Enquanto a rede de carregamento evolui, muitos proprietários recorrem às tomadas convencionais para recarregar seus veículos. Para Andrey Nikollas Bucko, engenheiro eletricista da PSMR, essa prática deve ser evitada como rotina.
“O carregamento de um carro elétrico em uma tomada doméstica deve ser uma última alternativa, e não a solução principal para o dia a dia. Carregadores domésticos podem causar superaquecimento e incêndios, até porque a infraestrutura elétrica residencial nem sempre está preparada para suportar a demanda de energia. Os carros elétricos necessitam de estações próprias, pois trabalham com correntes altas”, alerta o especialista.
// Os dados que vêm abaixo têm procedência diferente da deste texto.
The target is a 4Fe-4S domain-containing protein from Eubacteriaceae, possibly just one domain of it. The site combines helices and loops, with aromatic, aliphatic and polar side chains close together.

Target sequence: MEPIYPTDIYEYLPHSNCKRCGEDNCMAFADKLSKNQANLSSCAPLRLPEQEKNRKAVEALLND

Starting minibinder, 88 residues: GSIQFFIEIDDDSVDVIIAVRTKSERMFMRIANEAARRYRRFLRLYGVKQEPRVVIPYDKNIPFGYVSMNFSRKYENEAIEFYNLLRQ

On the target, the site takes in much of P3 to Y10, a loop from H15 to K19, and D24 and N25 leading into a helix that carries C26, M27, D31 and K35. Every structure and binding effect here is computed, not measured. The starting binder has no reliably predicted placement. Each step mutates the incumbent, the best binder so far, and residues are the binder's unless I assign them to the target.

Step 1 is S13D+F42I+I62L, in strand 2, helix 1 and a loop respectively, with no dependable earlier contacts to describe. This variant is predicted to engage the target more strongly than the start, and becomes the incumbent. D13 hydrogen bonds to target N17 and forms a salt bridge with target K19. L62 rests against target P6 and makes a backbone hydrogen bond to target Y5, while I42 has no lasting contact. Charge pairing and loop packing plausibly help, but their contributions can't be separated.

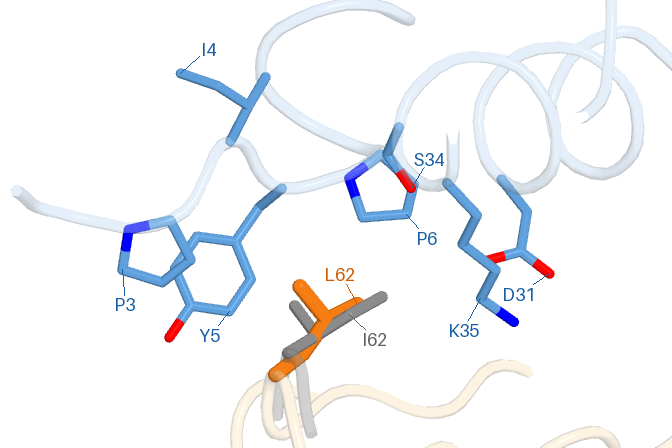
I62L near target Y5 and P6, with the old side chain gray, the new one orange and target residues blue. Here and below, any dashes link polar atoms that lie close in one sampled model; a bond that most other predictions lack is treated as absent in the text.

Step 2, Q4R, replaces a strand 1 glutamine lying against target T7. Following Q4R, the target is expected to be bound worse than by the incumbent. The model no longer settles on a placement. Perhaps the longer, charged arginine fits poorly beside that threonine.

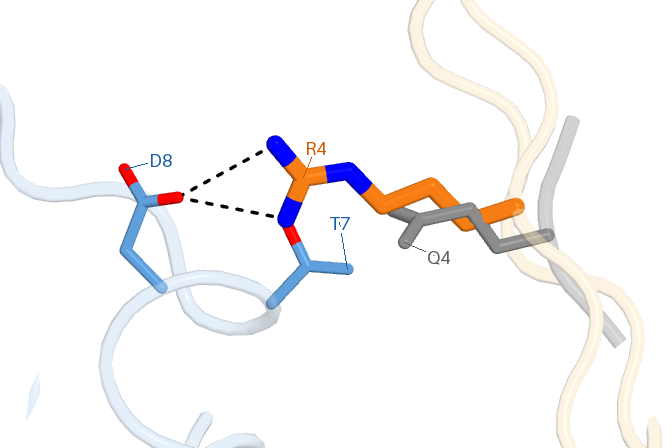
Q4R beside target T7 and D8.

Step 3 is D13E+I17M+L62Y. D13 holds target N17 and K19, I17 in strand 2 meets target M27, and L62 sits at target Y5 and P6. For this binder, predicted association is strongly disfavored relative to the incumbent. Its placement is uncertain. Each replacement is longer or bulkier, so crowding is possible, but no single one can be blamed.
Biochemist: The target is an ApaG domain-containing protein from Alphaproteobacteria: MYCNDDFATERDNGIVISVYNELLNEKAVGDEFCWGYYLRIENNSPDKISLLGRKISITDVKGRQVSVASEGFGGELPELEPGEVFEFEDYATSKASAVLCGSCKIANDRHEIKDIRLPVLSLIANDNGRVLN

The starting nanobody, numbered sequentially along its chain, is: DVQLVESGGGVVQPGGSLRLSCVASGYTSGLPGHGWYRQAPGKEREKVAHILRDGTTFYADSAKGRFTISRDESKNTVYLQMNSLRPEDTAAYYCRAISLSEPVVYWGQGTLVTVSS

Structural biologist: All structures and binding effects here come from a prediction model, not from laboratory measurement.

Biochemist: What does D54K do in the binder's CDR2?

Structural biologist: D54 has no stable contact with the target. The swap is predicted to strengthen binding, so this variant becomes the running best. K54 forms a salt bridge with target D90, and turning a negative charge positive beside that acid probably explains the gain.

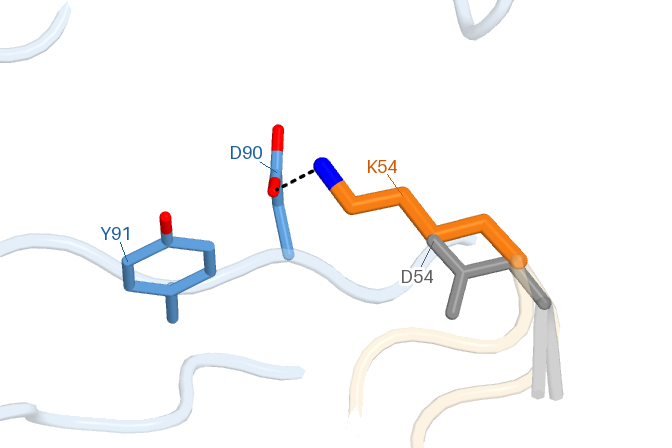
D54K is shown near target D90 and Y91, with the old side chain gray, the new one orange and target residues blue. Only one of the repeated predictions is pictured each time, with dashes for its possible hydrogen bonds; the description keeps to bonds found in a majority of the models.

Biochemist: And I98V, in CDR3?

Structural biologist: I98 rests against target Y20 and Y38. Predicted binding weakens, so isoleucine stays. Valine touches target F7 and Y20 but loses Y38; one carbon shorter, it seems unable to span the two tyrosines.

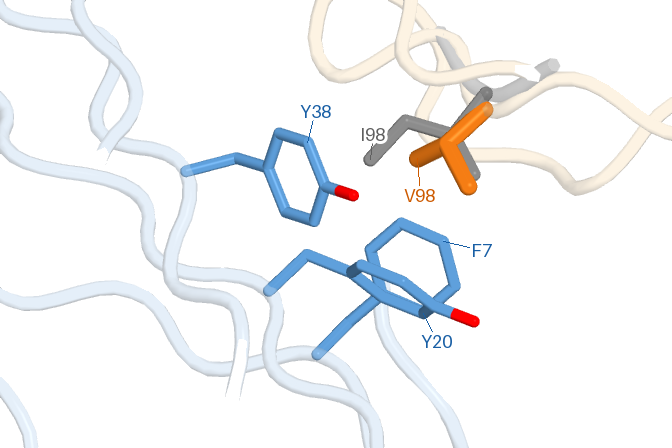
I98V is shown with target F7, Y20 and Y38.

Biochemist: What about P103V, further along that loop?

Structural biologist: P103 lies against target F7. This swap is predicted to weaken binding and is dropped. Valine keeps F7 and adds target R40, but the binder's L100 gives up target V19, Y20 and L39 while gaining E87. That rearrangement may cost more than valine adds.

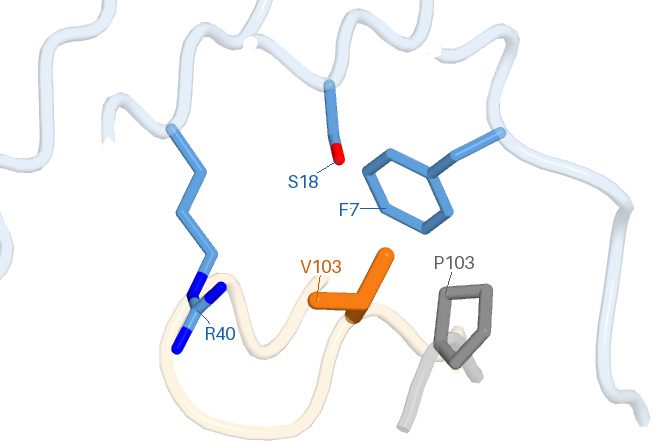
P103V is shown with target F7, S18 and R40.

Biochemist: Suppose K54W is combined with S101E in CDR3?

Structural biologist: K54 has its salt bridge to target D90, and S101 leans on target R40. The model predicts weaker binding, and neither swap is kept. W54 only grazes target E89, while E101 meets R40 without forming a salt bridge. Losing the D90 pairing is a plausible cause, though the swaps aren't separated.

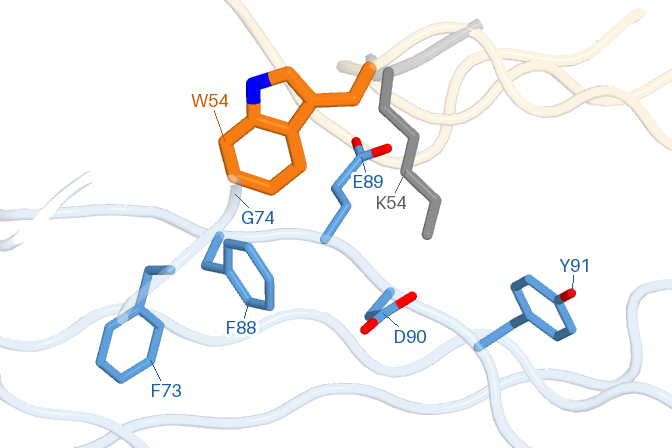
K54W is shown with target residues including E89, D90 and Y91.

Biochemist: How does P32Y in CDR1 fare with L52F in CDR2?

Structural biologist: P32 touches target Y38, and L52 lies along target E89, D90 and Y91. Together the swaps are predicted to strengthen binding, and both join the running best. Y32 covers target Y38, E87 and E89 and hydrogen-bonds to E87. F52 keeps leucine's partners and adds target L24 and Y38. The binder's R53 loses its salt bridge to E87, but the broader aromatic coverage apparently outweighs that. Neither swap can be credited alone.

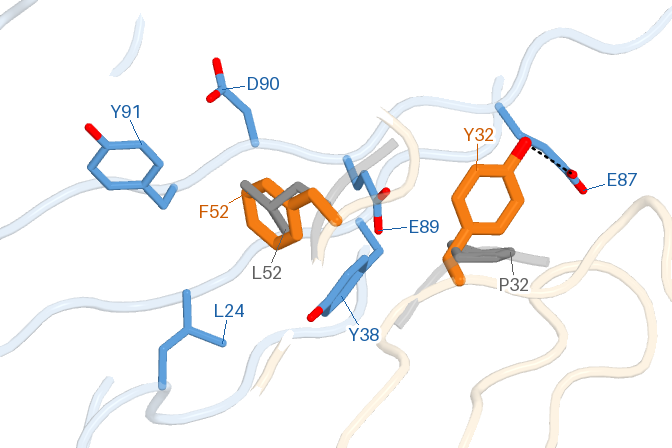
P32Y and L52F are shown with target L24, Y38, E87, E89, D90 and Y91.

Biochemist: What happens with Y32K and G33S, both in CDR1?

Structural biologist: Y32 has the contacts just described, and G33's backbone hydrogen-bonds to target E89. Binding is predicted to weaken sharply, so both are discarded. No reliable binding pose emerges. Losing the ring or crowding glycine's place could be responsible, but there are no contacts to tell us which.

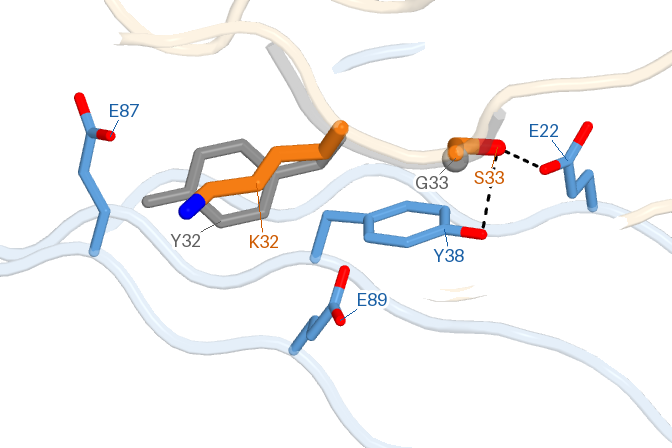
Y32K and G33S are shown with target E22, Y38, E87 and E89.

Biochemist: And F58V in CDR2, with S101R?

Segundo Bucko, além do risco às instalações elétricas da residência, oscilações na rede podem comprometer componentes do sistema de recarga e do próprio veículo. Flutuações de tensão podem provocar falhas prematuras nos circuitos eletrônicos do carregador e, em situações de sobrecarga, atingir diretamente a bateria do automóvel, um dos itens de maior valor em um veículo elétrico.
De acordo com o engenheiro, esse tipo de ocorrência pode reduzir a vida útil da bateria e, em casos mais graves, comprometer o funcionamento do veículo.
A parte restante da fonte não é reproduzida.